Over the next few days, some of the school faculty with whom I was Facebook friends engaged with the note. The vice principal also met with me at lunch on campus. The school staff (sort of) acknowledged that they did not handle the situation in the best way; but they did not make that admission without also pointing a finger. They said that instead of posting a public note, I should have followed the "Matthew 18 principle" of confrontation: one-on-one first, then a small group of two or three if the individual did not listen, and only then in front of a larger community if the individual still did not listen. Somehow, I had ended up committing the greater wrong in this situation by not following the proper grievance-airing procedures.

The Matthew 18 principle can be reasonable to follow if the parties involved are peers, and there is no power differential. But this was not such a situation: I had been publicly humiliated by a religious/educational institution. Presumably, a group of school staff or board members had agreed on this course of action, and I had no idea who these decision-makers were.3 Furthermore, all the teachers in the school had participated in the scheme to rat their students out. (By the logic that I was served, should not the teachers have confronted their students one-on-one first?) Although though the actors involved in the assembly were the principal, vice principal, and a Bible class teacher, none of them were personally or fully responsible for what transpired. There was no one or nothing with whom I could perform a one-on-one confrontation.

Because the evangelical worldview largely does not acknowledge the existence of institutions or power structures, of course it makes sense that they claimed I should have confronted an individual. There were only individuals who had wronged me. There was nothing rotten in the state of Denmark, because there was no state of Denmark.

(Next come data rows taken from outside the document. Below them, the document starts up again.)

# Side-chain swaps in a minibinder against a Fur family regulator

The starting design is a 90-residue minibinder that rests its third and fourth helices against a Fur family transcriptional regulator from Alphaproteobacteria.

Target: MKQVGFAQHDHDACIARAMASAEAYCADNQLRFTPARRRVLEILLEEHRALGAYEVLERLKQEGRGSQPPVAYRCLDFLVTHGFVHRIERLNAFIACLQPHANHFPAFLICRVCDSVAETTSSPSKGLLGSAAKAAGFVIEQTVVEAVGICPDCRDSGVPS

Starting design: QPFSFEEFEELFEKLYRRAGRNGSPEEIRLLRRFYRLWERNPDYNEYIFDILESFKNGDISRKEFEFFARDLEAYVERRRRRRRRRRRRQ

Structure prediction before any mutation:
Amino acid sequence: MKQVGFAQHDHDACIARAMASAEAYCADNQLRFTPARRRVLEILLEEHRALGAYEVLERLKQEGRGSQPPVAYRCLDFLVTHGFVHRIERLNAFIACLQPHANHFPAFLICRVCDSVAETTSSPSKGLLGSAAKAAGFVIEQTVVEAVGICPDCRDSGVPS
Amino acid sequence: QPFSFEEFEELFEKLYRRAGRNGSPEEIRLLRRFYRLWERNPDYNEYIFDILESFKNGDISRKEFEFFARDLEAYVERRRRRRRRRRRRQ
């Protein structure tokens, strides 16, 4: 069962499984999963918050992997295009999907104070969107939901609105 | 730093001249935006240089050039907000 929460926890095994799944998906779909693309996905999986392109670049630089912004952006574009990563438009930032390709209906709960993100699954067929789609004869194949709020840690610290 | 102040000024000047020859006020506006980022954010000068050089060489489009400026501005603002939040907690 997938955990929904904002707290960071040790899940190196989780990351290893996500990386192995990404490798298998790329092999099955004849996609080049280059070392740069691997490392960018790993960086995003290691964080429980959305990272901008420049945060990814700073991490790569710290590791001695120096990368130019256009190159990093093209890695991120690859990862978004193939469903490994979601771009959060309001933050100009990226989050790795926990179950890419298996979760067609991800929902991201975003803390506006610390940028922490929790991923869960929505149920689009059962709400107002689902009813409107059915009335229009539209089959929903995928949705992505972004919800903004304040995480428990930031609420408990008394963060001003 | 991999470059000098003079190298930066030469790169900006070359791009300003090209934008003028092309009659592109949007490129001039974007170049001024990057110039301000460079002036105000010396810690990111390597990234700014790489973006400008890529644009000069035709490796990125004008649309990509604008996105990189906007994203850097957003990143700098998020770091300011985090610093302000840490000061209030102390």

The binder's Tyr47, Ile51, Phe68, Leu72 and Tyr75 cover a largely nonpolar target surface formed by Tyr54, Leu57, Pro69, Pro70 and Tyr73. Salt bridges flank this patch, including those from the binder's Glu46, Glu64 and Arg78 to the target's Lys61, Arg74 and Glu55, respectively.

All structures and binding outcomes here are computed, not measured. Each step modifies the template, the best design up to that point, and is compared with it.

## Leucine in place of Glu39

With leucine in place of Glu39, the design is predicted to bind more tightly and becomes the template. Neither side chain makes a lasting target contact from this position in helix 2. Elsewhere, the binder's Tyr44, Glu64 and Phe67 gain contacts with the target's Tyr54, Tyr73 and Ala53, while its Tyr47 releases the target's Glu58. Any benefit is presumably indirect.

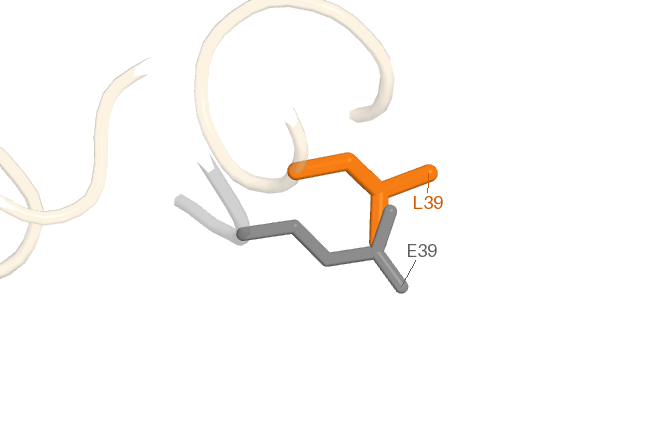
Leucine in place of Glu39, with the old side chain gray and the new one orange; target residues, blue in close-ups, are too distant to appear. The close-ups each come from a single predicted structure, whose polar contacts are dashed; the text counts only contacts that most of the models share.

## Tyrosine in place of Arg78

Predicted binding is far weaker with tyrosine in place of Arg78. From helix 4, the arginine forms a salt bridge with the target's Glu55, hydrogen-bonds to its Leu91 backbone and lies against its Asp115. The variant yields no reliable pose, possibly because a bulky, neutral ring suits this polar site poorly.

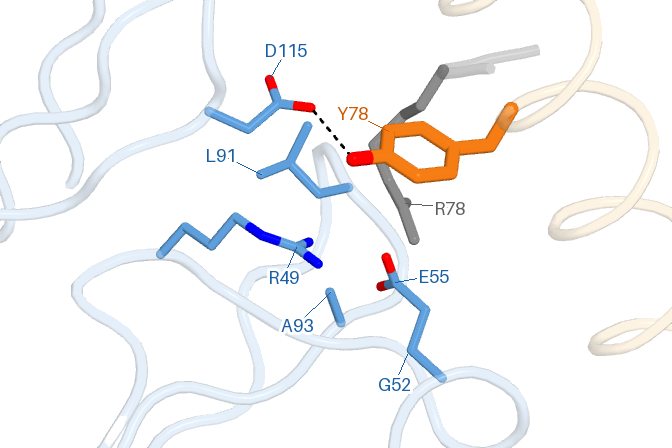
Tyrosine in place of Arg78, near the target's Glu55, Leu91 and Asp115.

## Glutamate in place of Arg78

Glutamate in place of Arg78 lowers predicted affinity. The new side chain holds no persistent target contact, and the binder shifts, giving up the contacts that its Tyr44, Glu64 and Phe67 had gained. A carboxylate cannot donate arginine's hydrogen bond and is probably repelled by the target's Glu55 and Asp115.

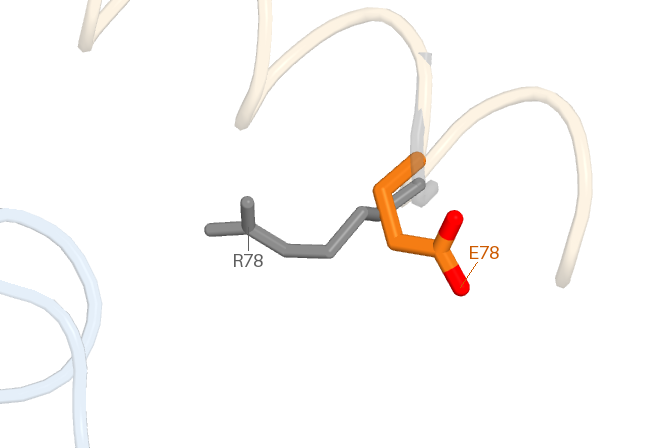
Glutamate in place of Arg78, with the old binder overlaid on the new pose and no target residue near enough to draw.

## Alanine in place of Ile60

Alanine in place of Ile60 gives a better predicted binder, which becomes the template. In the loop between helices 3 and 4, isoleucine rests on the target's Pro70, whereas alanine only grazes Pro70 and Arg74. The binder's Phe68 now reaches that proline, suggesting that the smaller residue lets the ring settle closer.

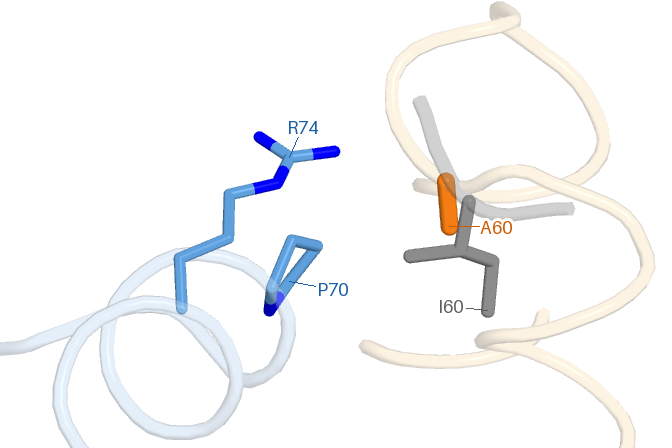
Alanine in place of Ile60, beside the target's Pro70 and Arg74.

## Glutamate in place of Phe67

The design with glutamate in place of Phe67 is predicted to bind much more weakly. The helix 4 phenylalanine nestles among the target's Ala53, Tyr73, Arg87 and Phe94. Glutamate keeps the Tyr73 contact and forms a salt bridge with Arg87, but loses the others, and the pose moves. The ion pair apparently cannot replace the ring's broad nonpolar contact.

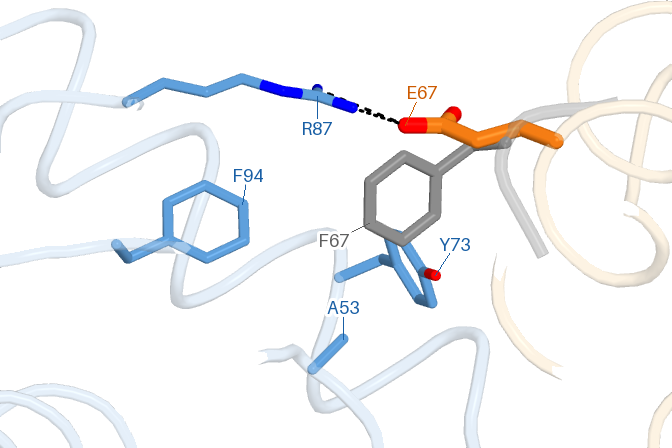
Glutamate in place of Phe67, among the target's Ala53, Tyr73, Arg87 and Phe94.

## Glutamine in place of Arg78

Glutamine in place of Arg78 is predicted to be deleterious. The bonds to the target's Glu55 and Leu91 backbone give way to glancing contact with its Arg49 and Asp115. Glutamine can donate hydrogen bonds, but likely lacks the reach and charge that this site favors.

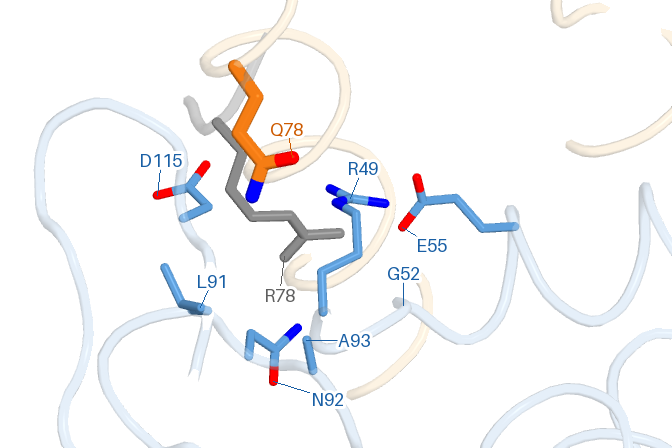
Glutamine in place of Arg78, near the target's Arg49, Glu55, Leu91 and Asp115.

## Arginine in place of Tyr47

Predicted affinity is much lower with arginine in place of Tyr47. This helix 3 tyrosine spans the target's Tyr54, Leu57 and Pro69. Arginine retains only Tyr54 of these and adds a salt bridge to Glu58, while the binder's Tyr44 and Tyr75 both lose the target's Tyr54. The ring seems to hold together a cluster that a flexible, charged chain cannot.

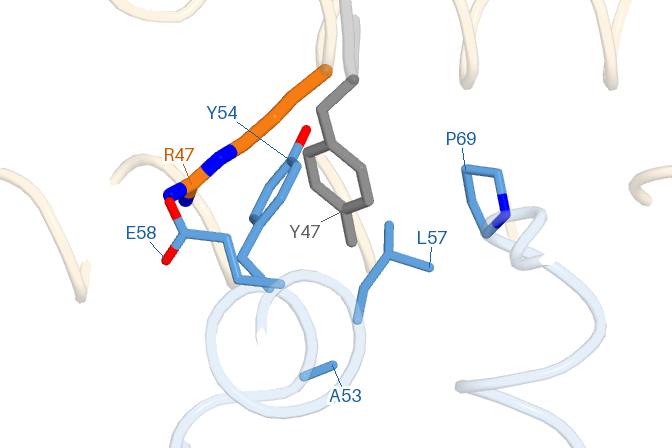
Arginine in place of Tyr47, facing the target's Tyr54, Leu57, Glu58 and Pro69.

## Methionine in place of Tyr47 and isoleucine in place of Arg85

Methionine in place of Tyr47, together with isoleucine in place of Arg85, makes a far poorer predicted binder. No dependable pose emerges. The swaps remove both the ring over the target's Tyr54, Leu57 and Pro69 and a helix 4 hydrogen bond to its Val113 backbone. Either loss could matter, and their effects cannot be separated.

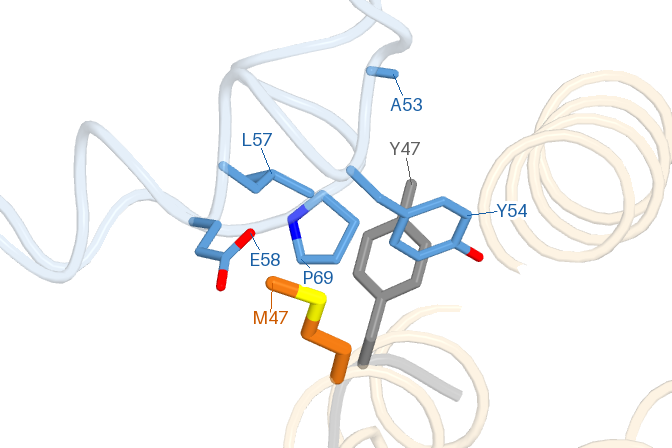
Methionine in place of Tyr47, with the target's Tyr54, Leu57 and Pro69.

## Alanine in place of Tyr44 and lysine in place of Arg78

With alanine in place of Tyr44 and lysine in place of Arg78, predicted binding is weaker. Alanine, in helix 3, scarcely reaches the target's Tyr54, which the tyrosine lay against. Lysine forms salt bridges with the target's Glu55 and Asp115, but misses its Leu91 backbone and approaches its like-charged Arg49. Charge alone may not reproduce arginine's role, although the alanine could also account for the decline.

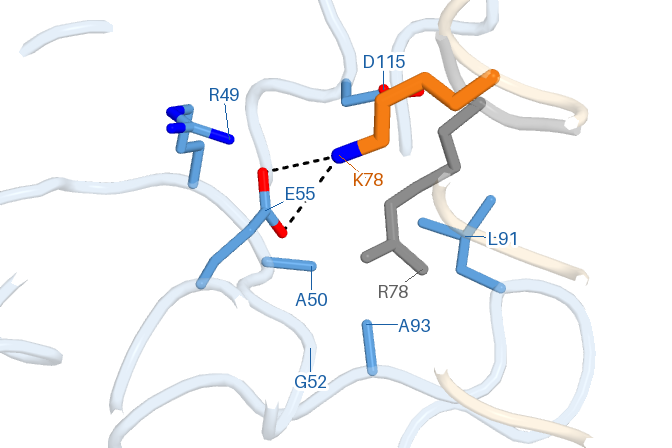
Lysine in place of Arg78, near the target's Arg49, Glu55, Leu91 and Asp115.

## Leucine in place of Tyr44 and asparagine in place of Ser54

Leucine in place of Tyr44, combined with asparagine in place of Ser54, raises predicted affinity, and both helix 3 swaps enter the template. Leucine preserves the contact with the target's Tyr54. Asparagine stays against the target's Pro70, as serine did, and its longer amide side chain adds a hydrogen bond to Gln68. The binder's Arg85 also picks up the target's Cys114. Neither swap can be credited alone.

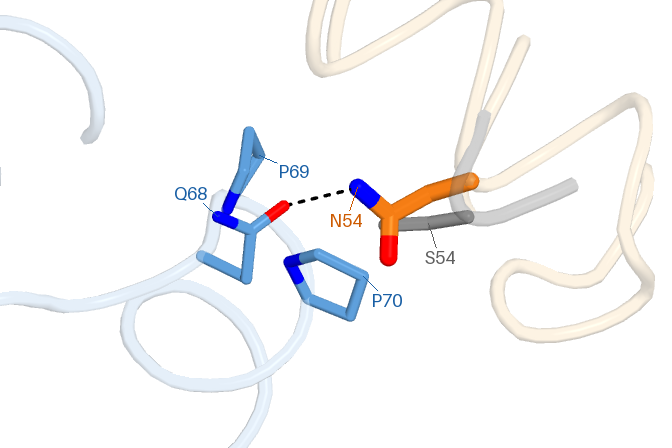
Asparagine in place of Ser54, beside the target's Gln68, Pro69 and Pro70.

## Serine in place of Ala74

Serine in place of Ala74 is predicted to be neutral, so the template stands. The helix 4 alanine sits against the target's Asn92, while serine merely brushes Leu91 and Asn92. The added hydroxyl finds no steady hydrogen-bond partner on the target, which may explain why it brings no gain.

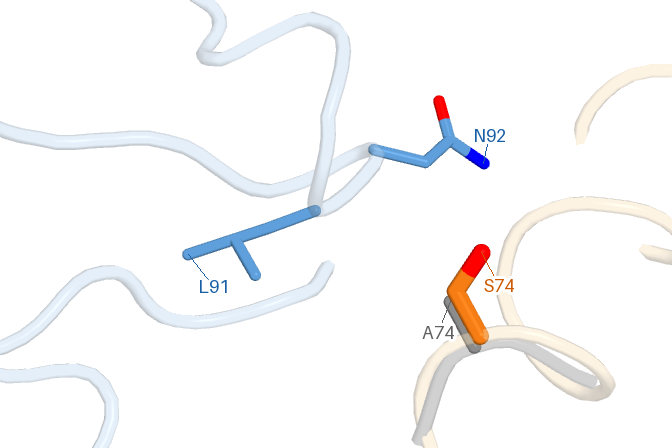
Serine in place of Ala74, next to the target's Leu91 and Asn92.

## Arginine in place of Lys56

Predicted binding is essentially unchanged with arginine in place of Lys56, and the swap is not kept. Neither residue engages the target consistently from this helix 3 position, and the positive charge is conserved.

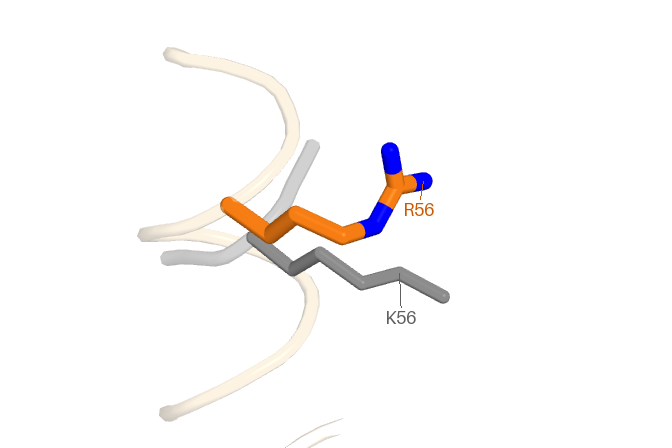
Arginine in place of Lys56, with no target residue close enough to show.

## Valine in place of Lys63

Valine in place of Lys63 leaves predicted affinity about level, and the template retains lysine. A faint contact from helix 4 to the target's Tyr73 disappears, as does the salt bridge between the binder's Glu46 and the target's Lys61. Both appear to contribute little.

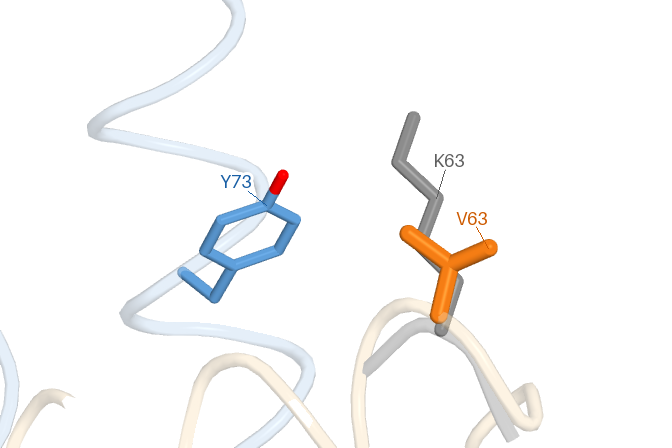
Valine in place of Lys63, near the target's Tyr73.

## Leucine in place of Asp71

In addition to pointing the blame back at me, the vice principal also told me that if I wanted to see change in the underlying rule that triggered the incident, then I should craft and present a specific and reasoned alternative policy for the administration to consider. The responsibility to make change fell entirely on me. The institution was not going to engage in self-reflection, nor would it take the initiative to sample student opinion.

Perhaps unsurprisingly, the story ends there. Yes, I could have crafted an alternative policy and presented it to the principal and vice principal, but I think I knew on some level that this was bigger than me presenting a case to two people. It was not as simple as the vice principal made it out to be. I knew the school board had a much heavier hand in such issues than the administration was letting on, and that I would not get an audience with the board. Indeed, I was fighting an institution, and that was a battle I was not willing to fight.








1Actually, I guess more broadly, this is really the American perspective on the world. Pull yourself up by your bootstraps and shit like that. The myth of the "self-made man".

2This change in the handbook was snuck in there with no announcement to the student body that the policy had changed. But every year, I neurotically fastidiously read every word of that damn handbook and made notes on the rules and policies that I thought were stupid. I wonder if the teachers even knew that this policy changed...or that it was a policy in the first place.

3What I would pay to this day to have been a fly on the wall for: (1) the meeting(s) in which they decided this was how they should handle the many boys out of dress code; (2) the meeting(s) in which the teachers were asked to compile a list of their students out of dress code and provide it to the administration; (3) the meeting(s) in which my note was discussed.